Background: To assess the efficacy of 24- or 48-week peginterferon/ribavirin treatment of Taiwanese patients with chronic hepatitis C virus genotype-1b (HCV-1b) infection, and to identify subgroups of patients in whom the 48-week treatment has benefits.
Methods: We assigned 60 patients receiving peginterferon-alpha-2b (80-100 mcg/week) plus ribavirin (1000-1200 mg/day), depending on body weight, for 24 or 48 weeks, with a 3:1 randomization ratio.

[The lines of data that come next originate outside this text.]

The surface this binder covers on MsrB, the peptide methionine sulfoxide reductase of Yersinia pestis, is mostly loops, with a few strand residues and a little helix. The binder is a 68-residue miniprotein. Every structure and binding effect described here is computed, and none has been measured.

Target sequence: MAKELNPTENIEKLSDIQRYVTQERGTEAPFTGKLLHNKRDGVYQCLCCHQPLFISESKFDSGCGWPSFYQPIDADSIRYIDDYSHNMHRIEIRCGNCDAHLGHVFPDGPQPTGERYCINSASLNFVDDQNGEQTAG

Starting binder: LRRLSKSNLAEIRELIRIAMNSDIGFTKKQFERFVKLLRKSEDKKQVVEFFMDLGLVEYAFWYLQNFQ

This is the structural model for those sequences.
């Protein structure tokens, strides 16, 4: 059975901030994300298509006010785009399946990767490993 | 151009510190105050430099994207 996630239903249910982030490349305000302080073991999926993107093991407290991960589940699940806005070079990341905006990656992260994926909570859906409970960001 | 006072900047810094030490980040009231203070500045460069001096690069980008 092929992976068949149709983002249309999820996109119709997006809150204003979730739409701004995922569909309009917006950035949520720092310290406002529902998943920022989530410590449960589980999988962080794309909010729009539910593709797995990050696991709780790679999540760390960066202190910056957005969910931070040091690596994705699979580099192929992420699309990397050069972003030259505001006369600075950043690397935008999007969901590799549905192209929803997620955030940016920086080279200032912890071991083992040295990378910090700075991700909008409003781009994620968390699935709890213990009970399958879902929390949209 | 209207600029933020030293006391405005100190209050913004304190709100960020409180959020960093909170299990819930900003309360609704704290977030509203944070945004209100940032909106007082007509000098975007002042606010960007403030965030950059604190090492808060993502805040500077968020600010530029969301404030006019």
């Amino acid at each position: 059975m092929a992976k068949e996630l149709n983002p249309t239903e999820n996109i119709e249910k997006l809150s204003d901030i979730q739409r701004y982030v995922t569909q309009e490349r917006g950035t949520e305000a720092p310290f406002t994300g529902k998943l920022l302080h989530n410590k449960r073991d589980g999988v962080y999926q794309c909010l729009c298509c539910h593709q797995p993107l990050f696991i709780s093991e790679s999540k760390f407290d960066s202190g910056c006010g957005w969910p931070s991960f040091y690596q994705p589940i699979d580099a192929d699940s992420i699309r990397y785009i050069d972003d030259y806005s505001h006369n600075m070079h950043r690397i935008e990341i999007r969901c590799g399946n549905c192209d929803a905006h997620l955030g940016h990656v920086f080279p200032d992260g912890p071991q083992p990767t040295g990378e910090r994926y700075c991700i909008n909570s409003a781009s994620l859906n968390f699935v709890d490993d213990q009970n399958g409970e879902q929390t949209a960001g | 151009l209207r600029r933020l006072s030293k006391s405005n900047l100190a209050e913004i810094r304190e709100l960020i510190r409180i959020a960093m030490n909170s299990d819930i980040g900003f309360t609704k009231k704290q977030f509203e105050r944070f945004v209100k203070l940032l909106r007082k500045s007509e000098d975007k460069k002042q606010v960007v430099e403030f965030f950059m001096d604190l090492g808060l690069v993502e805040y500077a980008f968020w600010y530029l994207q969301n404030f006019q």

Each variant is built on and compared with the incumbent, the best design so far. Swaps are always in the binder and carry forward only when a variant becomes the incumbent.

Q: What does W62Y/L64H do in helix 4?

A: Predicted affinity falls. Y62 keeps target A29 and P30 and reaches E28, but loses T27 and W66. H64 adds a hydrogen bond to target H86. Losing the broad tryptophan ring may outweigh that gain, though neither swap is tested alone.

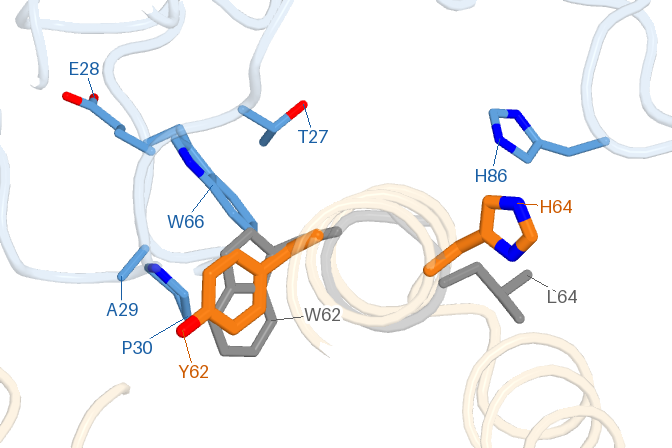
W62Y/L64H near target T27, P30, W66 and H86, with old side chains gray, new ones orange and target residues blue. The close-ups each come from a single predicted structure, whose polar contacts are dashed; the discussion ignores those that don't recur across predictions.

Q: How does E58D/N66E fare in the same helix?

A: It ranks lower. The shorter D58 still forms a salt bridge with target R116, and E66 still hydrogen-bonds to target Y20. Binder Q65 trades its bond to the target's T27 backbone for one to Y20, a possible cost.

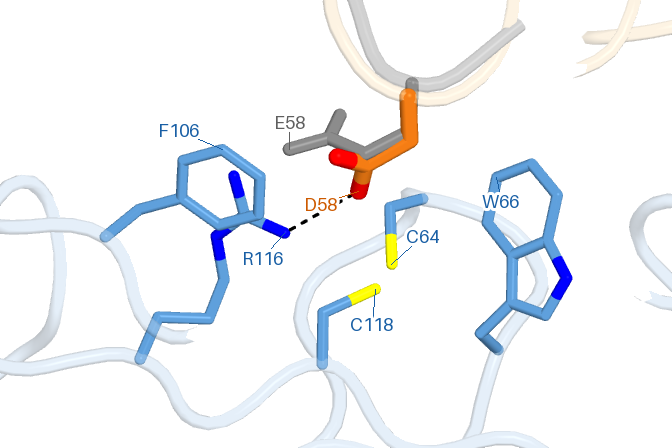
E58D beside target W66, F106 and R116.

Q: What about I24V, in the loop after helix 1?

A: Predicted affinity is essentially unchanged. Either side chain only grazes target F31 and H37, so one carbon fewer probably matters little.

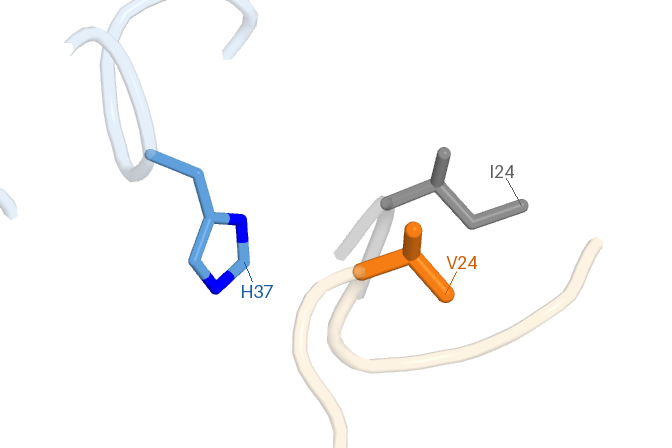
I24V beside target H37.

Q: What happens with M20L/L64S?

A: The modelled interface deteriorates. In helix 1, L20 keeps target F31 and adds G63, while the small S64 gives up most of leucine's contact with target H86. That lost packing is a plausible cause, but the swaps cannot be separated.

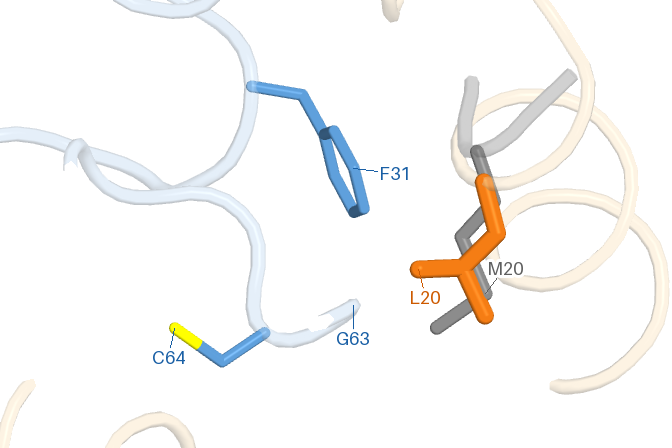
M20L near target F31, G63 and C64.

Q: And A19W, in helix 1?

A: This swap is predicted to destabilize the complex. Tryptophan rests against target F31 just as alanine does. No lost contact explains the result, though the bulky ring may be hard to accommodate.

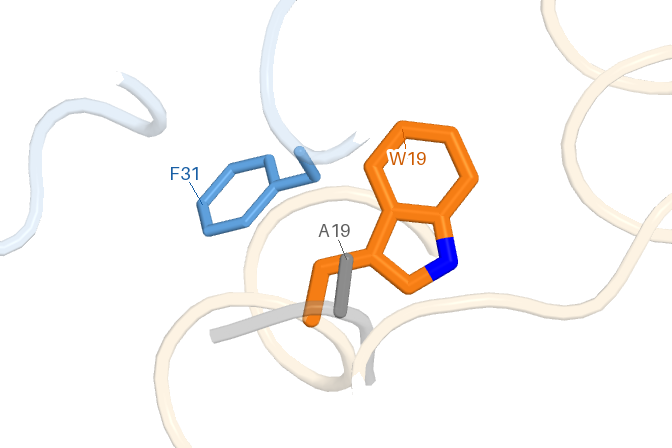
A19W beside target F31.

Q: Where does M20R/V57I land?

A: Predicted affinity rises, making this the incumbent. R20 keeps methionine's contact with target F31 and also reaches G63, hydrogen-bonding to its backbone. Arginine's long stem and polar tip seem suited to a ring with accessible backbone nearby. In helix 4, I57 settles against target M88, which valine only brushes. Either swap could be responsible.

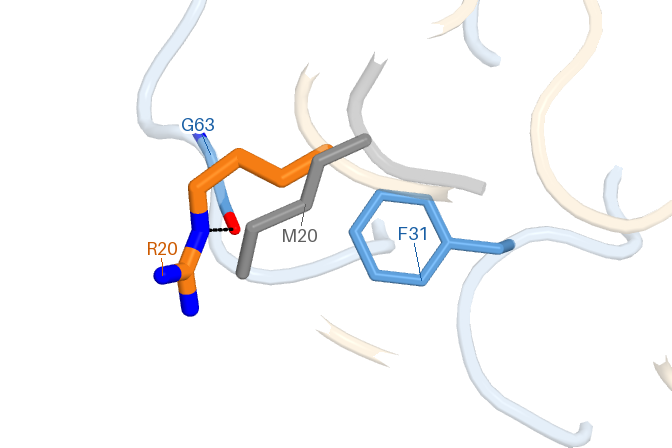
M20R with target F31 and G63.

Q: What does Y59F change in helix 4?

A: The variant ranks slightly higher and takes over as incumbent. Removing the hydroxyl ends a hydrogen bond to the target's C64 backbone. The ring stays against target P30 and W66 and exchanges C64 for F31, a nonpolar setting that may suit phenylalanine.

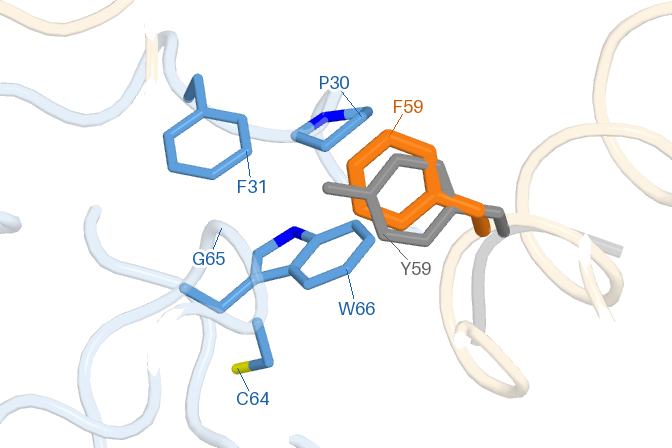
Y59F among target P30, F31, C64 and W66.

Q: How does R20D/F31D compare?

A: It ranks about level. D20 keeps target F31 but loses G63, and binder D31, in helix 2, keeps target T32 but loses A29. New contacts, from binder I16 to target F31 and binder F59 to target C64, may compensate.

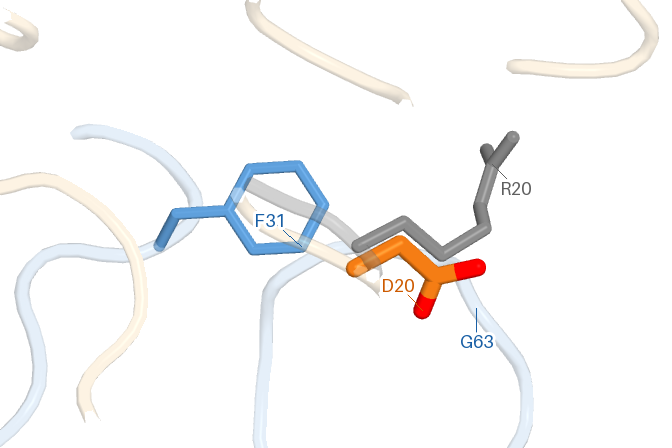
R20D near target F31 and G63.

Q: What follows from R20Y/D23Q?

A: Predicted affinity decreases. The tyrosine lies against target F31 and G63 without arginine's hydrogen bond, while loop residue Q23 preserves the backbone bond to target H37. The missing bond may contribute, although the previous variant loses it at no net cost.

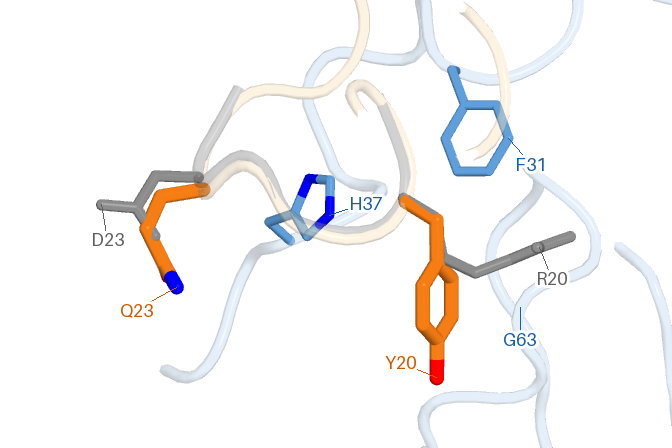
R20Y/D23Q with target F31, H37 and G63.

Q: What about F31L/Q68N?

Results: The sustained virological response (SVR) rate was significantly higher in the 48-week (80.0%, 12/15) than in the 24-week group (48.9%, 22/45, P < 0.05). The 60 patients were classified into two subgroups according to the presence of unfavorable baseline predictors: viral loads > or = 400,000 IU/ml or a hepatic fibrosis score of 3-4. In 19 patients without an unfavorable predictor, the SVR rate was comparable in the 24-week (78.6%) and 48-week (75.0%) groups; in patients with either unfavorable predictors, the SVR rate was significantly higher in the 48-week (81.1%, 9/11) than in the 24-week group (36.7%, 11/30, P = 0.015). The discontinuation rate was significantly higher in the 48-week (20.0%, 3/15) than in the 24-week group (2.2%, 1/45, P < 0.05).
Conclusion: A 48-week course of peginterferon-alpha-2b/ribavirin was more effective than a 24-week course in Taiwanese HCV-1b patients, mainly in those with high viral loads and/or advanced hepatic fibrosis.